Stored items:
----
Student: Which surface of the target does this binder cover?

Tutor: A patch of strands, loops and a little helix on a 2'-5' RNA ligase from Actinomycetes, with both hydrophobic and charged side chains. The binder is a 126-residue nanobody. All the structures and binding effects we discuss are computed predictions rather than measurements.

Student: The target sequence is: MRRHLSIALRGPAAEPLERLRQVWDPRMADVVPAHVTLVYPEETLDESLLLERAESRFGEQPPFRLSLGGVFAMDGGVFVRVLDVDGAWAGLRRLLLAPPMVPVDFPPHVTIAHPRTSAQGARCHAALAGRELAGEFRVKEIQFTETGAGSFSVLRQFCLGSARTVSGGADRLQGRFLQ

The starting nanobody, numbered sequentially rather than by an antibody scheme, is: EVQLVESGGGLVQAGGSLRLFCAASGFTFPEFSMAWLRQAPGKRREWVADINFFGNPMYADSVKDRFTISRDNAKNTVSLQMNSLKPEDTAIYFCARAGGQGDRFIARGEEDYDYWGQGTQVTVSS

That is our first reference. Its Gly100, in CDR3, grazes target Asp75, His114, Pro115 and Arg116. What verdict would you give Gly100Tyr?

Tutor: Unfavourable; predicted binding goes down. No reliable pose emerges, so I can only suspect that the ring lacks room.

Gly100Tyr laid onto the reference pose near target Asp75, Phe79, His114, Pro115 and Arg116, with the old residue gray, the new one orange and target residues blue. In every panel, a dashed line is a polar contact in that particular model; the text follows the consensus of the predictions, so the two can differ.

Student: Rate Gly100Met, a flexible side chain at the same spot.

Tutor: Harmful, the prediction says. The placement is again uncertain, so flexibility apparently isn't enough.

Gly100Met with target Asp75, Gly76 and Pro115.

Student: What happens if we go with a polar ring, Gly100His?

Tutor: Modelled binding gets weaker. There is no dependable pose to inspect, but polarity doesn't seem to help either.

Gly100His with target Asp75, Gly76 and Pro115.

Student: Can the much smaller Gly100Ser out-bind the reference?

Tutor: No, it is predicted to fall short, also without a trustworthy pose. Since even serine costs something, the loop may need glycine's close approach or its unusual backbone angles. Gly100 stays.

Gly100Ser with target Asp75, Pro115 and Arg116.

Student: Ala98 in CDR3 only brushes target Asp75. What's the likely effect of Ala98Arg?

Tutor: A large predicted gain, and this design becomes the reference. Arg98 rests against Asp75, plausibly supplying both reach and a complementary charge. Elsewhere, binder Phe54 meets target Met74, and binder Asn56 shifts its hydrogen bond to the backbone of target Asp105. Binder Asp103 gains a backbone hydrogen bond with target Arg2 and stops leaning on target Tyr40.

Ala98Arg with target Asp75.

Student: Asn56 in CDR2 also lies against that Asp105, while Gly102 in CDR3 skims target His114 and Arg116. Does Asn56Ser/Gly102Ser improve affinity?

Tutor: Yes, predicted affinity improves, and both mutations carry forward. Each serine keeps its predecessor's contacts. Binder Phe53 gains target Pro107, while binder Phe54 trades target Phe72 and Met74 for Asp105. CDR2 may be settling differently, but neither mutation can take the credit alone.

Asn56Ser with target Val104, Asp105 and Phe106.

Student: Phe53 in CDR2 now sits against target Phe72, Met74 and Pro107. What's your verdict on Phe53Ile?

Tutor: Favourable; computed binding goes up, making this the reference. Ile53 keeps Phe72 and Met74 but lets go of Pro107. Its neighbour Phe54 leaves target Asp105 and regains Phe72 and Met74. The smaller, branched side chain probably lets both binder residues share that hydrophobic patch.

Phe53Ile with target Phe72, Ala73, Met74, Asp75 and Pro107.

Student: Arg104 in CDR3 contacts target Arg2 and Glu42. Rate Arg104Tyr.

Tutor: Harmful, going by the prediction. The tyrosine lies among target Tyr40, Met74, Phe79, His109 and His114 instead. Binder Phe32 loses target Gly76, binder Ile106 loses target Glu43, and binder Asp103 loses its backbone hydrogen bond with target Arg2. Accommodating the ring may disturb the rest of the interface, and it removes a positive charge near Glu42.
----
When copying the data above, please keep exactly the lines from its first line through the line with "Tutor: Harmful, the", both ends included, and drop the rest.

Reply:
Student: Which surface of the target does this binder cover?

Tutor: A patch of strands, loops and a little helix on a 2'-5' RNA ligase from Actinomycetes, with both hydrophobic and charged side chains. The binder is a 126-residue nanobody. All the structures and binding effects we discuss are computed predictions rather than measurements.

Student: The target sequence is: MRRHLSIALRGPAAEPLERLRQVWDPRMADVVPAHVTLVYPEETLDESLLLERAESRFGEQPPFRLSLGGVFAMDGGVFVRVLDVDGAWAGLRRLLLAPPMVPVDFPPHVTIAHPRTSAQGARCHAALAGRELAGEFRVKEIQFTETGAGSFSVLRQFCLGSARTVSGGADRLQGRFLQ

The starting nanobody, numbered sequentially rather than by an antibody scheme, is: EVQLVESGGGLVQAGGSLRLFCAASGFTFPEFSMAWLRQAPGKRREWVADINFFGNPMYADSVKDRFTISRDNAKNTVSLQMNSLKPEDTAIYFCARAGGQGDRFIARGEEDYDYWGQGTQVTVSS

That is our first reference. Its Gly100, in CDR3, grazes target Asp75, His114, Pro115 and Arg116. What verdict would you give Gly100Tyr?

Tutor: Unfavourable; predicted binding goes down. No reliable pose emerges, so I can only suspect that the ring lacks room.

Gly100Tyr laid onto the reference pose near target Asp75, Phe79, His114, Pro115 and Arg116, with the old residue gray, the new one orange and target residues blue. In every panel, a dashed line is a polar contact in that particular model; the text follows the consensus of the predictions, so the two can differ.

Student: Rate Gly100Met, a flexible side chain at the same spot.

Tutor: Harmful, the prediction says. The placement is again uncertain, so flexibility apparently isn't enough.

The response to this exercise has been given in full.